Identify all lines of the data containing the string "variant" and copy them.

[[ INFORMATION GIVEN open ]]

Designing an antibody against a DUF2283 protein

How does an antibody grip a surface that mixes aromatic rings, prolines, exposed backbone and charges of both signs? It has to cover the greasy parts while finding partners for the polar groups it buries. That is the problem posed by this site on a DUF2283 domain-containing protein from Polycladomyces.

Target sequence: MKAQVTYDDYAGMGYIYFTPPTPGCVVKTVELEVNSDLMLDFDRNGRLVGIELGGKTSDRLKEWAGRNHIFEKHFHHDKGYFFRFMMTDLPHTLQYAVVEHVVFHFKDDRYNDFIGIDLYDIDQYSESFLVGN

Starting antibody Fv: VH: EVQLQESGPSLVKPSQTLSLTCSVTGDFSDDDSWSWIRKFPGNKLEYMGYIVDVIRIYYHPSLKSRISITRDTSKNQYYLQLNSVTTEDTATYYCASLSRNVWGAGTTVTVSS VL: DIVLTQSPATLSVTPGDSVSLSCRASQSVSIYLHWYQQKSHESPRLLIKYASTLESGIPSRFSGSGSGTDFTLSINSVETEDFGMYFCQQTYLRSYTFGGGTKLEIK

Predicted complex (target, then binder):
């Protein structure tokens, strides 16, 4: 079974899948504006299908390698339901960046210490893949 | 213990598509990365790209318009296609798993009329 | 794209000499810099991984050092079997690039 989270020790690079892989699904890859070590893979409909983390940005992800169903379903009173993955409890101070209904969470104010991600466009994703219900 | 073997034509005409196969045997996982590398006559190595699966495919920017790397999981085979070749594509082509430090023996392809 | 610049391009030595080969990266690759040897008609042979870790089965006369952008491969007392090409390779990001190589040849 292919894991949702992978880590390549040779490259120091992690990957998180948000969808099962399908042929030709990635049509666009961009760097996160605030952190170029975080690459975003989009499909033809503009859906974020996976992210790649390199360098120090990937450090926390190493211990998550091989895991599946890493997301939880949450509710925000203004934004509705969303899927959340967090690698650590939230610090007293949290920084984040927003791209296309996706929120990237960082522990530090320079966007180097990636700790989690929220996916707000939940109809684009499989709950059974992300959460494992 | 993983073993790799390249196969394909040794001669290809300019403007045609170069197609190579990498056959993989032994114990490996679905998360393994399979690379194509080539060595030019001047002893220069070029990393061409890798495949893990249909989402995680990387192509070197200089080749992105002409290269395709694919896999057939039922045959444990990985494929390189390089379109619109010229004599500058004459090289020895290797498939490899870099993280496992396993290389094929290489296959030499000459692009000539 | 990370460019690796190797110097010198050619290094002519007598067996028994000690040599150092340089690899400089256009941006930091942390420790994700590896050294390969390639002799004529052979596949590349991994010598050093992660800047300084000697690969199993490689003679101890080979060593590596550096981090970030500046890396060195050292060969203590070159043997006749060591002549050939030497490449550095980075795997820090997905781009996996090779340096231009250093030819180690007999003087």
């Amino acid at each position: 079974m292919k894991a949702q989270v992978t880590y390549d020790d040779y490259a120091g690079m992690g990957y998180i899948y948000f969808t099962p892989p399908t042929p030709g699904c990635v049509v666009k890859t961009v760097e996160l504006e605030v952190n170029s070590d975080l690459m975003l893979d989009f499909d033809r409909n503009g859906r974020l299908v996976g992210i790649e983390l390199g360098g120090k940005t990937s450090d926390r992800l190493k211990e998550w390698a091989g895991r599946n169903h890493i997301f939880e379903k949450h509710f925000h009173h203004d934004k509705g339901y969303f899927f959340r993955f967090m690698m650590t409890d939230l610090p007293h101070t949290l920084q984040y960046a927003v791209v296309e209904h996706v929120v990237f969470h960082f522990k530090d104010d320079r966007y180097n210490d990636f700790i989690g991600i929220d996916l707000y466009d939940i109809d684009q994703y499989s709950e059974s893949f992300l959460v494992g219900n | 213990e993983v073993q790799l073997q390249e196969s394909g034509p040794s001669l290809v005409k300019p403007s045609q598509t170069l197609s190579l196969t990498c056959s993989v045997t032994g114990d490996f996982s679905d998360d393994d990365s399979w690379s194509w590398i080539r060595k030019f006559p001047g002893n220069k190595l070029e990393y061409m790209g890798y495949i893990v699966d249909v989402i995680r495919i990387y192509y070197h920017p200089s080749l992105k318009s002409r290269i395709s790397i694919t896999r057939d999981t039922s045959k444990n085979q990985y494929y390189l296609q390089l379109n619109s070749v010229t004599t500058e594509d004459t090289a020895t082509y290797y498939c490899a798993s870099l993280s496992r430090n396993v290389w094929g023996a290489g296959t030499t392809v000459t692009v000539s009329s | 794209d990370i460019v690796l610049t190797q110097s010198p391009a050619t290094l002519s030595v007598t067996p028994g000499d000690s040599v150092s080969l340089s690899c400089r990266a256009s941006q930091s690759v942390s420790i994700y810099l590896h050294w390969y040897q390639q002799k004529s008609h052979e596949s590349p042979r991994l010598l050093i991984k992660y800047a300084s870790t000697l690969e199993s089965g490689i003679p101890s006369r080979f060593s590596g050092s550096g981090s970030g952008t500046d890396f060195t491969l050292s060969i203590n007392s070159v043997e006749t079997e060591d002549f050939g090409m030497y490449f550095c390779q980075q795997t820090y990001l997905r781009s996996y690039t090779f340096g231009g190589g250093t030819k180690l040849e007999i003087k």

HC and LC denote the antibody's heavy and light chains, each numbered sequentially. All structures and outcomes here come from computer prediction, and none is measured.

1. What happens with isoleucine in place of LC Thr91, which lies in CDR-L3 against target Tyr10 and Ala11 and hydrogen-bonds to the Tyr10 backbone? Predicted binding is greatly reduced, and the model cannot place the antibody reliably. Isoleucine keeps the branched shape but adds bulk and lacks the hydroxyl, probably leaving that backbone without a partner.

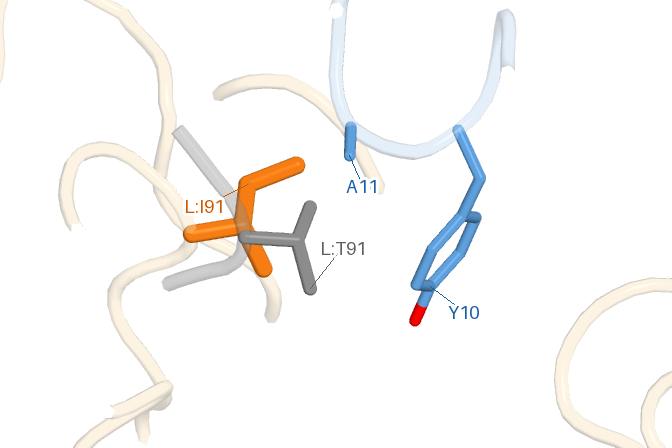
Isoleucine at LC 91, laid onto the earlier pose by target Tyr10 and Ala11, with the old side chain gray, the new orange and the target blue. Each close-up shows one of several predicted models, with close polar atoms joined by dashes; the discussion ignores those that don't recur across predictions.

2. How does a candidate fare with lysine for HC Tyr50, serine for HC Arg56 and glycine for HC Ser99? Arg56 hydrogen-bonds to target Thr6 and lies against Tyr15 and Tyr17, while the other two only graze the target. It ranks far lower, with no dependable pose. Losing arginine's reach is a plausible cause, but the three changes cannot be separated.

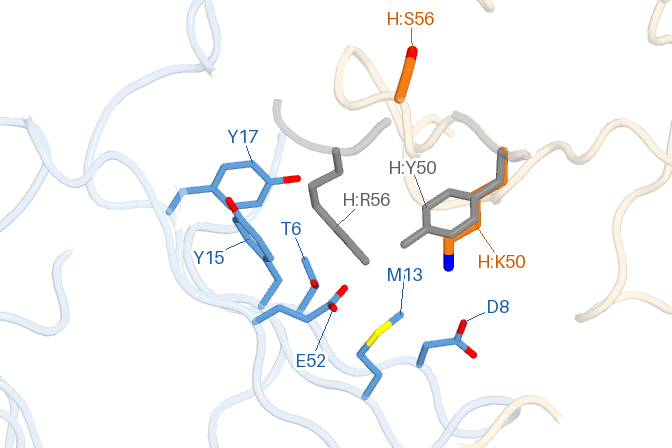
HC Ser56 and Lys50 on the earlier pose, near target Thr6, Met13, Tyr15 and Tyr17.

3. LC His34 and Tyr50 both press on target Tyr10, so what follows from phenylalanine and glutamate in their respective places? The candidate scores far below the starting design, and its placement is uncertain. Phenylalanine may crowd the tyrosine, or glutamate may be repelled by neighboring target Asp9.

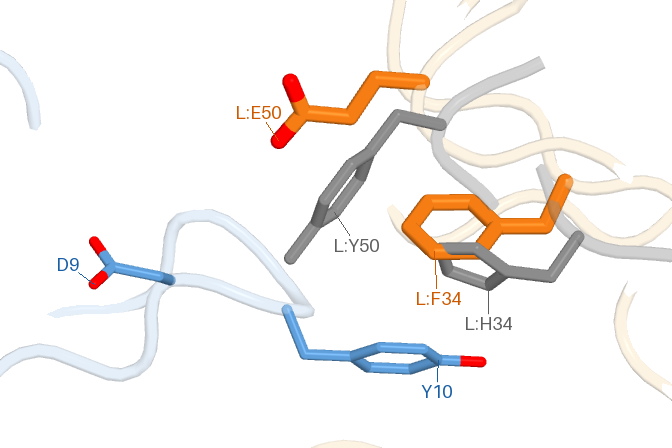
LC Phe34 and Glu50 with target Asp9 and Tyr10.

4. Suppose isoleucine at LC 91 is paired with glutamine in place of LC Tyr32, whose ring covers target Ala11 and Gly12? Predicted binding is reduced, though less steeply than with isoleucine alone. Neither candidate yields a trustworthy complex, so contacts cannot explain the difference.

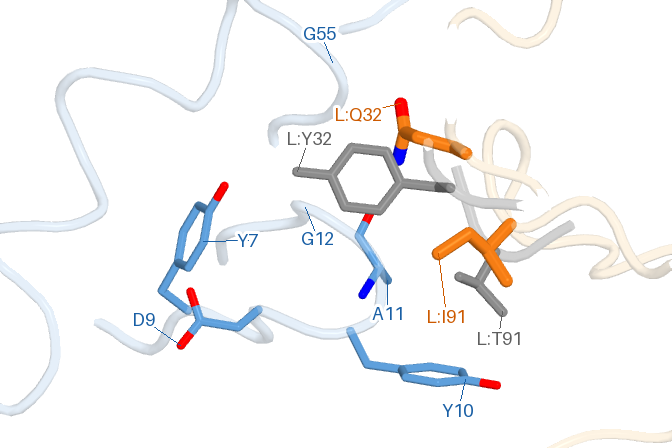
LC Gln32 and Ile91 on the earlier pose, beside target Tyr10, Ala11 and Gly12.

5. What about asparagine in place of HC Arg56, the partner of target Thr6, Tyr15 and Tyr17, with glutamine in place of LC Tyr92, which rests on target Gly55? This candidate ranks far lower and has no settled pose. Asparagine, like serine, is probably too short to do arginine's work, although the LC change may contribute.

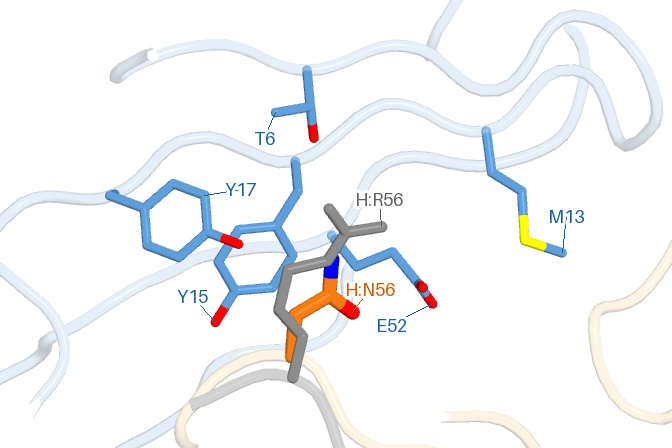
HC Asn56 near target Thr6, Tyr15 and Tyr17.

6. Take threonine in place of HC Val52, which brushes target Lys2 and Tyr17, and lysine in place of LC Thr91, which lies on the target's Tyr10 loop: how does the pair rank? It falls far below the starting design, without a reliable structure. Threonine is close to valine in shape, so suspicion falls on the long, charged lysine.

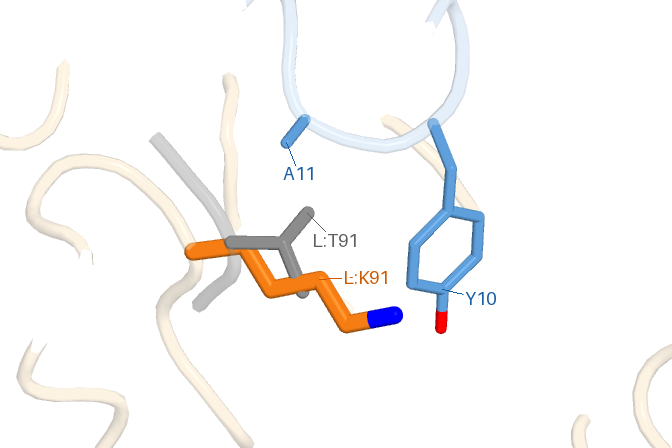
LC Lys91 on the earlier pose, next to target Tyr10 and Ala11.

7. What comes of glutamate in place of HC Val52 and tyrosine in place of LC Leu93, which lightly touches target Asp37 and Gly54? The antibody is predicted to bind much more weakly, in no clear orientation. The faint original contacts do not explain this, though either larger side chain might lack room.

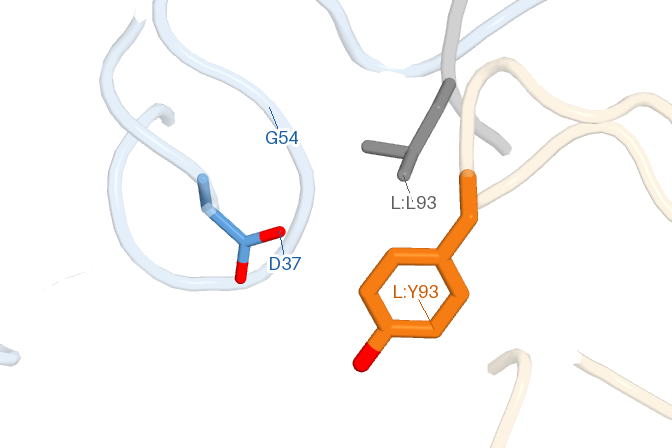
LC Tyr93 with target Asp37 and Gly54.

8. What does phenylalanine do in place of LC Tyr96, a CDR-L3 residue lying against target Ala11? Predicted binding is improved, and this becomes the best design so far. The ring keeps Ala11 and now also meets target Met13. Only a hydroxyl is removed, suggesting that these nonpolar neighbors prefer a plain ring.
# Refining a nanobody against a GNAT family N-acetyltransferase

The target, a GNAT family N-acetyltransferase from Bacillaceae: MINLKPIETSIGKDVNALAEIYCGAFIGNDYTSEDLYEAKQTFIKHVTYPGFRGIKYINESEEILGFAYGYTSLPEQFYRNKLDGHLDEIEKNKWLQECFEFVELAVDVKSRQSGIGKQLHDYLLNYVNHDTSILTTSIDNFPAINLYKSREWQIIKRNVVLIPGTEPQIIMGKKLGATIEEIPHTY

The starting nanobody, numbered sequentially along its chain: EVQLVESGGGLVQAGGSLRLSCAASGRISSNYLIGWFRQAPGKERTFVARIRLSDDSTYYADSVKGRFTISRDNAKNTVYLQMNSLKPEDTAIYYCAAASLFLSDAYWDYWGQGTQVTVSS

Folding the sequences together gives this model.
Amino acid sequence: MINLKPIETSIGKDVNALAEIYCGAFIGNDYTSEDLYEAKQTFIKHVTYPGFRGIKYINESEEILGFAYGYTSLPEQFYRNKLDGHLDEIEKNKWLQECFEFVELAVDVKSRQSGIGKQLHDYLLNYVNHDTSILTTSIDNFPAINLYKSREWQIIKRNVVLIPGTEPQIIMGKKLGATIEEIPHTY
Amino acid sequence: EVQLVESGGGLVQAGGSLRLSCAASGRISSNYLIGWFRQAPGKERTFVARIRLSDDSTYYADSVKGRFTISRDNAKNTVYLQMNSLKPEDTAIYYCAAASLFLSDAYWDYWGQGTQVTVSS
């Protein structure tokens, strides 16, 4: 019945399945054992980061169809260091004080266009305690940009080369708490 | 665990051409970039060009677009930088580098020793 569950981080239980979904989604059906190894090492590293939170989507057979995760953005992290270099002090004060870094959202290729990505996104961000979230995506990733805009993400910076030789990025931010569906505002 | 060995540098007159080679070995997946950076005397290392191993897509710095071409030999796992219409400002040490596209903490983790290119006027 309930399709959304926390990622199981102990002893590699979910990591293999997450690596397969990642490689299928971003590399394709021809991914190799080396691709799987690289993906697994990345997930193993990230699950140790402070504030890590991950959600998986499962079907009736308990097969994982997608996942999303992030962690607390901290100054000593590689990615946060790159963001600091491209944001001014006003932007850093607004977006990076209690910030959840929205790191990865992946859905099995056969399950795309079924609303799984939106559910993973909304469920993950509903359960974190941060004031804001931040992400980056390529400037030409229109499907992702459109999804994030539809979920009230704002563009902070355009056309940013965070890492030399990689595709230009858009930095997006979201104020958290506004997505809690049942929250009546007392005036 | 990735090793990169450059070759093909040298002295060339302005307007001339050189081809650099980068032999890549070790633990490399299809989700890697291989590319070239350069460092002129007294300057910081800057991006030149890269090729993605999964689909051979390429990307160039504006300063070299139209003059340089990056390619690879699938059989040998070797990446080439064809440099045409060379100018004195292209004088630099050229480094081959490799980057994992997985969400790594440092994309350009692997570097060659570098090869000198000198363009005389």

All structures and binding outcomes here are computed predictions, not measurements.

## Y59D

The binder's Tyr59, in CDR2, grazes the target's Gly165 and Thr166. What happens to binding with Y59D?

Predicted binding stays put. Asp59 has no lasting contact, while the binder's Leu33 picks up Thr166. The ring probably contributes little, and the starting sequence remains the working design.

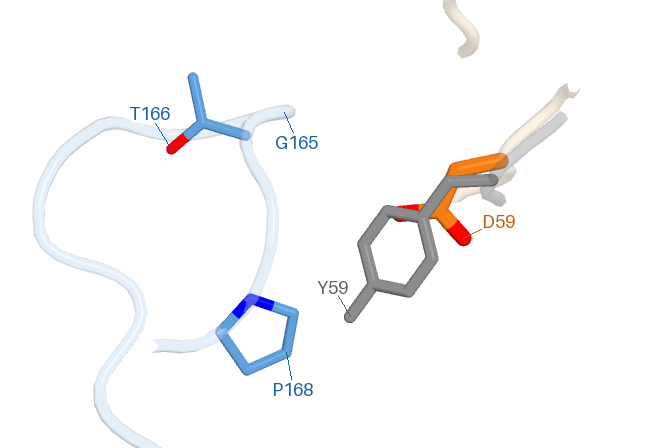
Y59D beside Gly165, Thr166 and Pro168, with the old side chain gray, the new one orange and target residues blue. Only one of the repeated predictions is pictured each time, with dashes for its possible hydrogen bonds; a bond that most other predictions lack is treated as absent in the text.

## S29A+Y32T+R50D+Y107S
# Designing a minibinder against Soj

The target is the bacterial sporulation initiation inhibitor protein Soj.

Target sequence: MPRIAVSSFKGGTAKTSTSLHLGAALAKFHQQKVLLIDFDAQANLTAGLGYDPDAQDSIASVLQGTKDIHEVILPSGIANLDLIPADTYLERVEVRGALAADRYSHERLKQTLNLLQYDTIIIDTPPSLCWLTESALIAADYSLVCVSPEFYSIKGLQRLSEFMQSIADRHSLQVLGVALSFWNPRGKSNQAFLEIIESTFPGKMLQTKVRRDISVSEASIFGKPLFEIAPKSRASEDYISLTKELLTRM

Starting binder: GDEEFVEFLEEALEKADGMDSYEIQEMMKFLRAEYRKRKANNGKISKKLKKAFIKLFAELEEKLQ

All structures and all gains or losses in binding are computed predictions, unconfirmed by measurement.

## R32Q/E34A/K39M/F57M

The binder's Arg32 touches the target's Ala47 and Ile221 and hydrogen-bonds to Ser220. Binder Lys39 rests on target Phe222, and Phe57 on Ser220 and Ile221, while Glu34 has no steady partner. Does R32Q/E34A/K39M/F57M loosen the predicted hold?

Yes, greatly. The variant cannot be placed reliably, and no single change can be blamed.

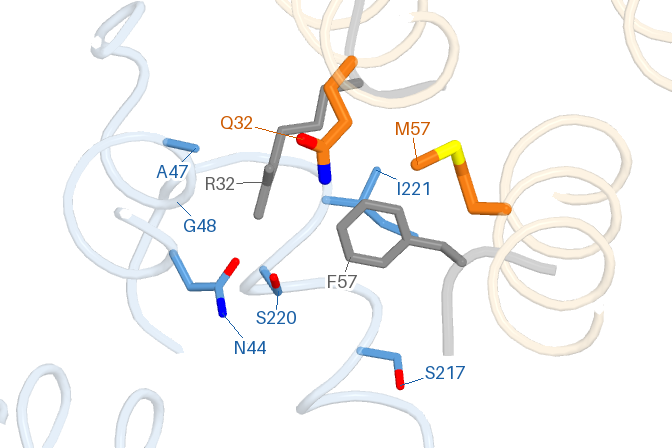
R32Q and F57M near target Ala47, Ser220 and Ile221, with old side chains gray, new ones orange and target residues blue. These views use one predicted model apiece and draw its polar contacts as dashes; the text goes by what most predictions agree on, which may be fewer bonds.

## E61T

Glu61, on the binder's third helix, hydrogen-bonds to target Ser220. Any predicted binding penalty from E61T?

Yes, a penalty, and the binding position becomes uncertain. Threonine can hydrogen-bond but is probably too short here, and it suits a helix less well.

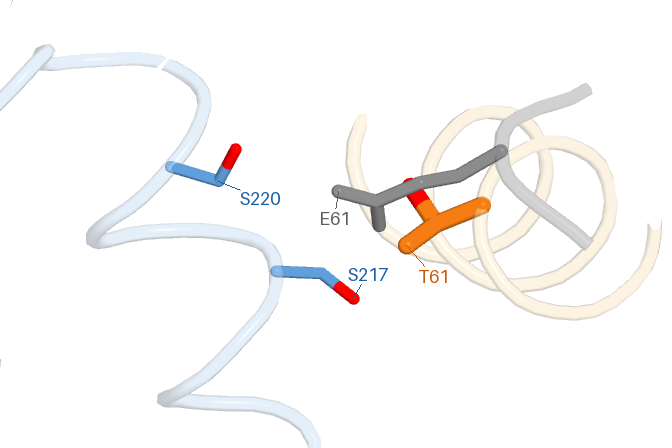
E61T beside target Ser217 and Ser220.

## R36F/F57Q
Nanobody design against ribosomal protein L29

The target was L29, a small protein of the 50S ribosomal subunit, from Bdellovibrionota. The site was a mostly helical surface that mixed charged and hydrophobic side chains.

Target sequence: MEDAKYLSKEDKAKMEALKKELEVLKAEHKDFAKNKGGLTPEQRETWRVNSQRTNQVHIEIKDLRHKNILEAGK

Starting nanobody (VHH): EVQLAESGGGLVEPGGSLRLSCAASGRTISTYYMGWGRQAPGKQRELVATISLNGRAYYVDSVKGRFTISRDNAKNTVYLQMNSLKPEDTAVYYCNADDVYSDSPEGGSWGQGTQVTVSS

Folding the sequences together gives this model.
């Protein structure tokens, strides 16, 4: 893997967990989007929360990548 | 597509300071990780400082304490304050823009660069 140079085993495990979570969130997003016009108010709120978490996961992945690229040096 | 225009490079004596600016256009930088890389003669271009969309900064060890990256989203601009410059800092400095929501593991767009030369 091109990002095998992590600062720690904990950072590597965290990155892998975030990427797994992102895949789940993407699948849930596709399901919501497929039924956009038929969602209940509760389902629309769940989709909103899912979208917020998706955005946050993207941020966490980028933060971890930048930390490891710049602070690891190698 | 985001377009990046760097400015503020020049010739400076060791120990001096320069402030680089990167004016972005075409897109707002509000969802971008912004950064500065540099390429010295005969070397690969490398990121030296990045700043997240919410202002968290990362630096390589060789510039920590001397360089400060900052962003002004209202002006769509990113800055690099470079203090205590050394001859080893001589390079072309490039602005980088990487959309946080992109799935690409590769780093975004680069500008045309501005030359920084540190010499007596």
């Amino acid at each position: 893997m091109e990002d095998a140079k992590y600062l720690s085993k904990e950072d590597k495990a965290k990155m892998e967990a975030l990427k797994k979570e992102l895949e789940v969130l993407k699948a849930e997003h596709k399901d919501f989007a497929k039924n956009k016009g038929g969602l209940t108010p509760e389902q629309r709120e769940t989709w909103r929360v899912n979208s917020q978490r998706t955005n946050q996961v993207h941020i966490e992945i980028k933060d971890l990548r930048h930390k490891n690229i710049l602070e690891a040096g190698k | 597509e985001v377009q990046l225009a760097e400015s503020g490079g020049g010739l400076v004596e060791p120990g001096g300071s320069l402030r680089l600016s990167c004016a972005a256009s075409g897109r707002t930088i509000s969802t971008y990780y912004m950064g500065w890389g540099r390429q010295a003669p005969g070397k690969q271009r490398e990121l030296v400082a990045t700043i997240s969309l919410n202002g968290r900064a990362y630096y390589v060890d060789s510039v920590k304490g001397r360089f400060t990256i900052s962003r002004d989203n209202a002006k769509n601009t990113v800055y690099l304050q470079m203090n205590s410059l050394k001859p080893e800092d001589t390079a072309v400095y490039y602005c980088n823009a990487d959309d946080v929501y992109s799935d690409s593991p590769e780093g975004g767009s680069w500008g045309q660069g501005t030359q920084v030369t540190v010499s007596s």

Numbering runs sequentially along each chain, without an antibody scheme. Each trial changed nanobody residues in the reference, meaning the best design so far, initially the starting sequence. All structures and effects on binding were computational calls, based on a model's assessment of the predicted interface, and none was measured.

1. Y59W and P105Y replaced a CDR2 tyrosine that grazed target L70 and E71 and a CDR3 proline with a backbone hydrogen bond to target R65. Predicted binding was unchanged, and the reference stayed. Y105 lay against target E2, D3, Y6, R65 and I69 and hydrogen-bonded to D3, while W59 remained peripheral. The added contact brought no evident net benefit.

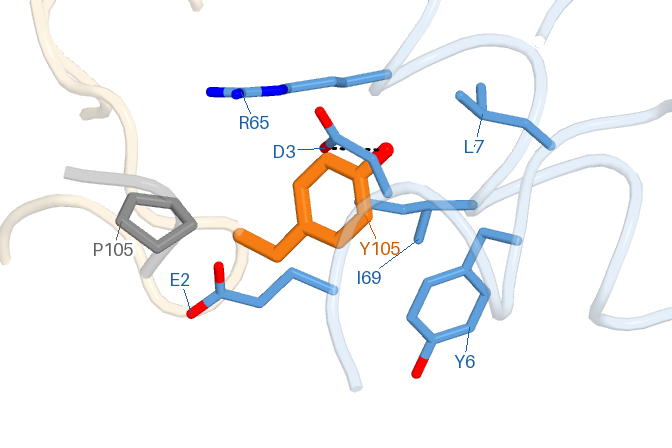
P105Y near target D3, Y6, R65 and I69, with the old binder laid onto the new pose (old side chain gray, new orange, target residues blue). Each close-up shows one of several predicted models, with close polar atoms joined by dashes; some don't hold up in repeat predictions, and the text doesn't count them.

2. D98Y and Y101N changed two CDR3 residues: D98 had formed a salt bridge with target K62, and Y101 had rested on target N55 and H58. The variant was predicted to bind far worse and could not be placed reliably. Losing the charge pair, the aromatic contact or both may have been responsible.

[[ INFORMATION GIVEN closed ]]

▶ REPLY:
Yes, greatly. The variant cannot be placed reliably, and no single change can be blamed.
2. D98Y and Y101N changed two CDR3 residues: D98 had formed a salt bridge with target K62, and Y101 had rested on target N55 and H58. The variant was predicted to bind far worse and could not be placed reliably. Losing the charge pair, the aromatic contact or both may have been responsible.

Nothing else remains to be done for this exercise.